Quote the entries in full, character for character, without their images.
##########
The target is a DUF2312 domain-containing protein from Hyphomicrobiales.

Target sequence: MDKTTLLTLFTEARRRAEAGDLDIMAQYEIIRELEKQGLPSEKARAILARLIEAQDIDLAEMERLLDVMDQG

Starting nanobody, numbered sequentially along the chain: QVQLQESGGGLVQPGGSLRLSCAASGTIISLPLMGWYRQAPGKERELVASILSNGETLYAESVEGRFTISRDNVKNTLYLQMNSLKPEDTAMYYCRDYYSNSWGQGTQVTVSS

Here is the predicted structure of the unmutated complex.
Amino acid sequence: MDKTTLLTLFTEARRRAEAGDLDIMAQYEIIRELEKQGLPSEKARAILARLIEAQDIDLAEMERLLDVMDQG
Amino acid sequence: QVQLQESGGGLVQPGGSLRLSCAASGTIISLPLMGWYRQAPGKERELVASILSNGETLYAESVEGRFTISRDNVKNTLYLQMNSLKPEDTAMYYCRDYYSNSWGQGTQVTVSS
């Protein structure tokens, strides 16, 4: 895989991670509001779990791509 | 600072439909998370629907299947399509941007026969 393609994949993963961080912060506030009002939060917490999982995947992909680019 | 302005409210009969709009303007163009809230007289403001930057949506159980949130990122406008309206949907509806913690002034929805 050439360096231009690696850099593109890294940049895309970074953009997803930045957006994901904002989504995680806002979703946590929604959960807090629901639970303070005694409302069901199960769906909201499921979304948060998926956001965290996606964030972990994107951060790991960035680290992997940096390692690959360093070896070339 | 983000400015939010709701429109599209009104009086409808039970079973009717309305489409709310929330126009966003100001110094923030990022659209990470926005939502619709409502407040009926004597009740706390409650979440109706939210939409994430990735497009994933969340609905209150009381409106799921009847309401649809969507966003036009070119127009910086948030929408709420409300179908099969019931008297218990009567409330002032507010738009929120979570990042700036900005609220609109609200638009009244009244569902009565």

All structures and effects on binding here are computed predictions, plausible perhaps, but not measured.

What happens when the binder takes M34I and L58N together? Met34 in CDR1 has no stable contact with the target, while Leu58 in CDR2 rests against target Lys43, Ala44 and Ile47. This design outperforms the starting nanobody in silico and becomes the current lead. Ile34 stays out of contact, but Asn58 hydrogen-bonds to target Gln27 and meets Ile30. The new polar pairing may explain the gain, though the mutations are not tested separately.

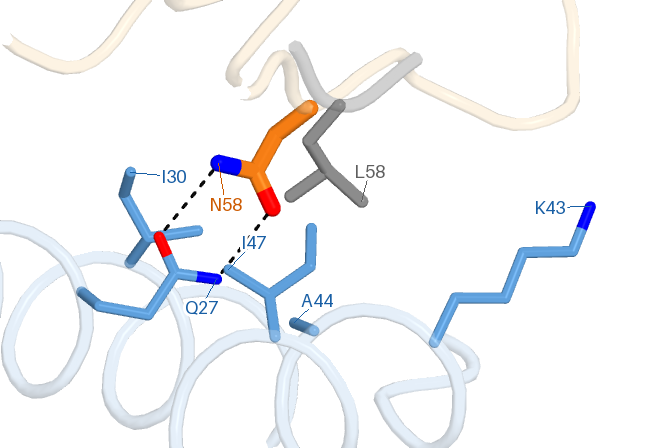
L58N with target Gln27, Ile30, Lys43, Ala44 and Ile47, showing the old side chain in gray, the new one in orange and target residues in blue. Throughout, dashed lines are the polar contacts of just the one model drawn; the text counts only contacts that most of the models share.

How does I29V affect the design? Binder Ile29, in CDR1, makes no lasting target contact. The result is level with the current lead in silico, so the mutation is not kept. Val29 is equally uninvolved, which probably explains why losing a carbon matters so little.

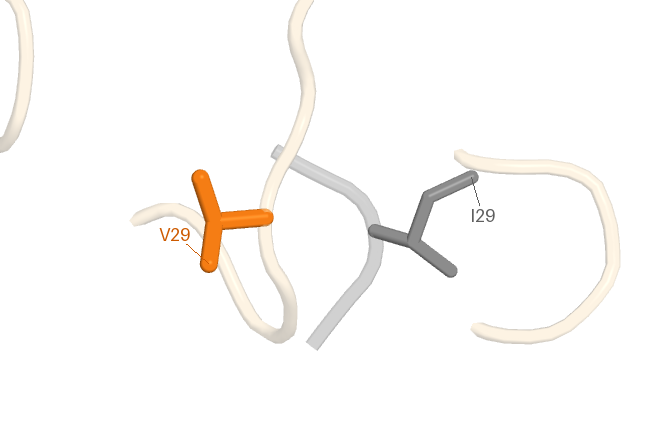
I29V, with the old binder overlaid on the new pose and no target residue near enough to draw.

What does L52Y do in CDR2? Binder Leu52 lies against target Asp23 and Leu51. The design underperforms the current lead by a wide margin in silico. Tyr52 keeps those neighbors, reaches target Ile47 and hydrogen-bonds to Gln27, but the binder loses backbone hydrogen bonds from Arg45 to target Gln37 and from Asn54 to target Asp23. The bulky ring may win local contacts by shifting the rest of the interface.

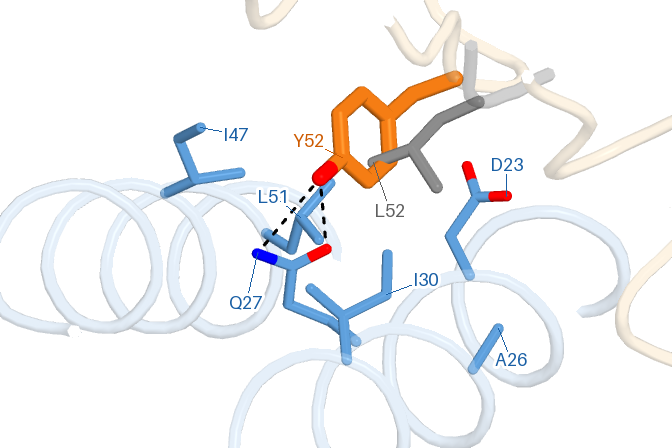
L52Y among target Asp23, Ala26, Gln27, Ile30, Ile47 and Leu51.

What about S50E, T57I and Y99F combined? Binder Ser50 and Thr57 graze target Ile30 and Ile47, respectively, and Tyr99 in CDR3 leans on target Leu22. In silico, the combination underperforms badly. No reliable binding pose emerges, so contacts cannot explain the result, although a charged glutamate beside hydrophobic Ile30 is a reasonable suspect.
##########
• **Result of this exercise**
The target is a DUF2312 domain-containing protein from Hyphomicrobiales.

Target sequence: MDKTTLLTLFTEARRRAEAGDLDIMAQYEIIRELEKQGLPSEKARAILARLIEAQDIDLAEMERLLDVMDQG

Starting nanobody, numbered sequentially along the chain: QVQLQESGGGLVQPGGSLRLSCAASGTIISLPLMGWYRQAPGKERELVASILSNGETLYAESVEGRFTISRDNVKNTLYLQMNSLKPEDTAMYYCRDYYSNSWGQGTQVTVSS

Here is the predicted structure of the unmutated complex.
Amino acid sequence: MDKTTLLTLFTEARRRAEAGDLDIMAQYEIIRELEKQGLPSEKARAILARLIEAQDIDLAEMERLLDVMDQG
Amino acid sequence: QVQLQESGGGLVQPGGSLRLSCAASGTIISLPLMGWYRQAPGKERELVASILSNGETLYAESVEGRFTISRDNVKNTLYLQMNSLKPEDTAMYYCRDYYSNSWGQGTQVTVSS
């Protein structure tokens, strides 16, 4: 895989991670509001779990791509 | 600072439909998370629907299947399509941007026969 393609994949993963961080912060506030009002939060917490999982995947992909680019 | 302005409210009969709009303007163009809230007289403001930057949506159980949130990122406008309206949907509806913690002034929805 050439360096231009690696850099593109890294940049895309970074953009997803930045957006994901904002989504995680806002979703946590929604959960807090629901639970303070005694409302069901199960769906909201499921979304948060998926956001965290996606964030972990994107951060790991960035680290992997940096390692690959360093070896070339 | 983000400015939010709701429109599209009104009086409808039970079973009717309305489409709310929330126009966003100001110094923030990022659209990470926005939502619709409502407040009926004597009740706390409650979440109706939210939409994430990735497009994933969340609905209150009381409106799921009847309401649809969507966003036009070119127009910086948030929408709420409300179908099969019931008297218990009567409330002032507010738009929120979570990042700036900005609220609109609200638009009244009244569902009565």

All structures and effects on binding here are computed predictions, plausible perhaps, but not measured.

What happens when the binder takes M34I and L58N together? Met34 in CDR1 has no stable contact with the target, while Leu58 in CDR2 rests against target Lys43, Ala44 and Ile47. This design outperforms the starting nanobody in silico and becomes the current lead. Ile34 stays out of contact, but Asn58 hydrogen-bonds to target Gln27 and meets Ile30. The new polar pairing may explain the gain, though the mutations are not tested separately.

L58N with target Gln27, Ile30, Lys43, Ala44 and Ile47, showing the old side chain in gray, the new one in orange and target residues in blue. Throughout, dashed lines are the polar contacts of just the one model drawn; the text counts only contacts that most of the models share.

How does I29V affect the design? Binder Ile29, in CDR1, makes no lasting target contact. The result is level with the current lead in silico, so the mutation is not kept. Val29 is equally uninvolved, which probably explains why losing a carbon matters so little.

I29V, with the old binder overlaid on the new pose and no target residue near enough to draw.

What does L52Y do in CDR2? Binder Leu52 lies against target Asp23 and Leu51. The design underperforms the current lead by a wide margin in silico. Tyr52 keeps those neighbors, reaches target Ile47 and hydrogen-bonds to Gln27, but the binder loses backbone hydrogen bonds from Arg45 to target Gln37 and from Asn54 to target Asp23. The bulky ring may win local contacts by shifting the rest of the interface.

L52Y among target Asp23, Ala26, Gln27, Ile30, Ile47 and Leu51.

What about S50E, T57I and Y99F combined? Binder Ser50 and Thr57 graze target Ile30 and Ile47, respectively, and Tyr99 in CDR3 leans on target Leu22. In silico, the combination underperforms badly. No reliable binding pose emerges, so contacts cannot explain the result, although a charged glutamate beside hydrophobic Ile30 is a reasonable suspect.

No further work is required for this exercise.